All the more reason, he believes, to find the proof of harm. Thus, he maintains a steady stream of volunteers willing to spend a couple of hours – usually several times – in his Air Pollution Exposure Laboratory.
“At the end of the day, any effort to change regulations about diesel exhaust will very likely be challenged in court,” he says. “When you have experimental studies, that changes the whole story very powerfully. If the community believes you’ve demonstrated a mechanism by which harm is inflicted, the effort gains credibility.”

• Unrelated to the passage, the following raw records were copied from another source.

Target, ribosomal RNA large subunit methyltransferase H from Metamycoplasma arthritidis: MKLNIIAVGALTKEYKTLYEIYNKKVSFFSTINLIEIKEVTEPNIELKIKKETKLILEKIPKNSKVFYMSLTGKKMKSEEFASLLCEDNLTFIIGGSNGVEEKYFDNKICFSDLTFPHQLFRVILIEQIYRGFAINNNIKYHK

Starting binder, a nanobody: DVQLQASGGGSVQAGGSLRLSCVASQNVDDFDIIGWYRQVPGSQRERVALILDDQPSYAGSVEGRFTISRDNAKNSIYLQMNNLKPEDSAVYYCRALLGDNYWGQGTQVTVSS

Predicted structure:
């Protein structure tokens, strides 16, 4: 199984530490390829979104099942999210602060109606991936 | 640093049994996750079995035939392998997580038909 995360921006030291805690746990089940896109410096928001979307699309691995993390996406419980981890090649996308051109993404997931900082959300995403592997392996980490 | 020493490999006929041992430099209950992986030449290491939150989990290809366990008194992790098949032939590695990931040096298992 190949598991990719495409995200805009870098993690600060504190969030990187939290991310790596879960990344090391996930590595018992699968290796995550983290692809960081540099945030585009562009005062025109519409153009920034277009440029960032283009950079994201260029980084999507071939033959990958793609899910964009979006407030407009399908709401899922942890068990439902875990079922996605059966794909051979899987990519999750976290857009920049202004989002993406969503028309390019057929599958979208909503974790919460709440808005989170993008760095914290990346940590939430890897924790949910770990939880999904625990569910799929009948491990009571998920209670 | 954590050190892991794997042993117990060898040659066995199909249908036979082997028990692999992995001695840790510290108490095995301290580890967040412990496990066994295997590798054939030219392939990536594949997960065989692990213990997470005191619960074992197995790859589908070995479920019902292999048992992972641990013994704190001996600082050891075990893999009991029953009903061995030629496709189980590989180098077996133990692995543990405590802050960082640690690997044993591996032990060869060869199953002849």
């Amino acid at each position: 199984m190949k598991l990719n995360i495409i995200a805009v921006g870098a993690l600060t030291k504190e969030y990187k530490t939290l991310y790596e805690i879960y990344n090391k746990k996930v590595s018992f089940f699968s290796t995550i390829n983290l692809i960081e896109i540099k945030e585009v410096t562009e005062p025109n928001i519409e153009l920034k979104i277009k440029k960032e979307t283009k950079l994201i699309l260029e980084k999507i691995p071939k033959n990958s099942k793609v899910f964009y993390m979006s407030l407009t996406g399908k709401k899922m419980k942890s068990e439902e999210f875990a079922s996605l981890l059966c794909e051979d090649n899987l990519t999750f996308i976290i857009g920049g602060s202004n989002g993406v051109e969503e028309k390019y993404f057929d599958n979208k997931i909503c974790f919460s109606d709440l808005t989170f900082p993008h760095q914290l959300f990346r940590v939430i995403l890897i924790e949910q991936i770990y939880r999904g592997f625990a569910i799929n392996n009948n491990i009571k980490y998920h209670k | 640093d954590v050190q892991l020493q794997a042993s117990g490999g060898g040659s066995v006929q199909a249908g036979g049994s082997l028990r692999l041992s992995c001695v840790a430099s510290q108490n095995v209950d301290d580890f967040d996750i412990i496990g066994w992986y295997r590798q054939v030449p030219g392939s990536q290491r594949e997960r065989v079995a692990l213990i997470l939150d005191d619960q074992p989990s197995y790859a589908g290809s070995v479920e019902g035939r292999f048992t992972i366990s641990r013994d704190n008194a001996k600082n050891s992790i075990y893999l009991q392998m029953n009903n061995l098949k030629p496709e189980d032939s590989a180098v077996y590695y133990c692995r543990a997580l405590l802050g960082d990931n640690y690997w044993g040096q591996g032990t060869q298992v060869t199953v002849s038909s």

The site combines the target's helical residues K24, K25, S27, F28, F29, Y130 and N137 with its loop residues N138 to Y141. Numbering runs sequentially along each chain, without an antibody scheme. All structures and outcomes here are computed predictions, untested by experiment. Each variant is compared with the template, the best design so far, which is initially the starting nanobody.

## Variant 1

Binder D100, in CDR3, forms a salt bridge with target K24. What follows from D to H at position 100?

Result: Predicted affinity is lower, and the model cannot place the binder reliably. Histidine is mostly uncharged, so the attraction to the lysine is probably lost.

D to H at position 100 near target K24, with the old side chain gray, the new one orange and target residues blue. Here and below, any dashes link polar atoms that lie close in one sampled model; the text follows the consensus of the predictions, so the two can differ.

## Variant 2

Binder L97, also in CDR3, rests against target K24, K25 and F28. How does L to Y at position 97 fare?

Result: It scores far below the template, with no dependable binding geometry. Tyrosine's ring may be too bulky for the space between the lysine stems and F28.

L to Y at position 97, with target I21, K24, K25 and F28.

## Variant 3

Dr. Carlsten has uncovered solid evidence of his oxidative stress theory, by giving his subjects anti-oxidants before exposing them to exhaust. The result: their lungs don’t constrict as much as they do when not given antioxidants. He also has found that exhaust exposure causes a rise of a type of micro-RNA that plays a role in immunity (and thus inflammation), and that anti-oxidants prevent that increase.
While it’s reasonable to think that anti-oxidants might thus have potential as a preventive therapy for asthma, Dr. Carlsten would rather see the findings used to justify a requirement for diesel engines to produce fewer oxidizing particulates.
“I’m not a big supporter of anything that seems like a treatment, because that’s avoiding the fundamental problem,” he says. “It’s much more important to me to validate the plausibility of what we’re seeing epidemiologically, so we can decrease air pollution and protect the entire population.”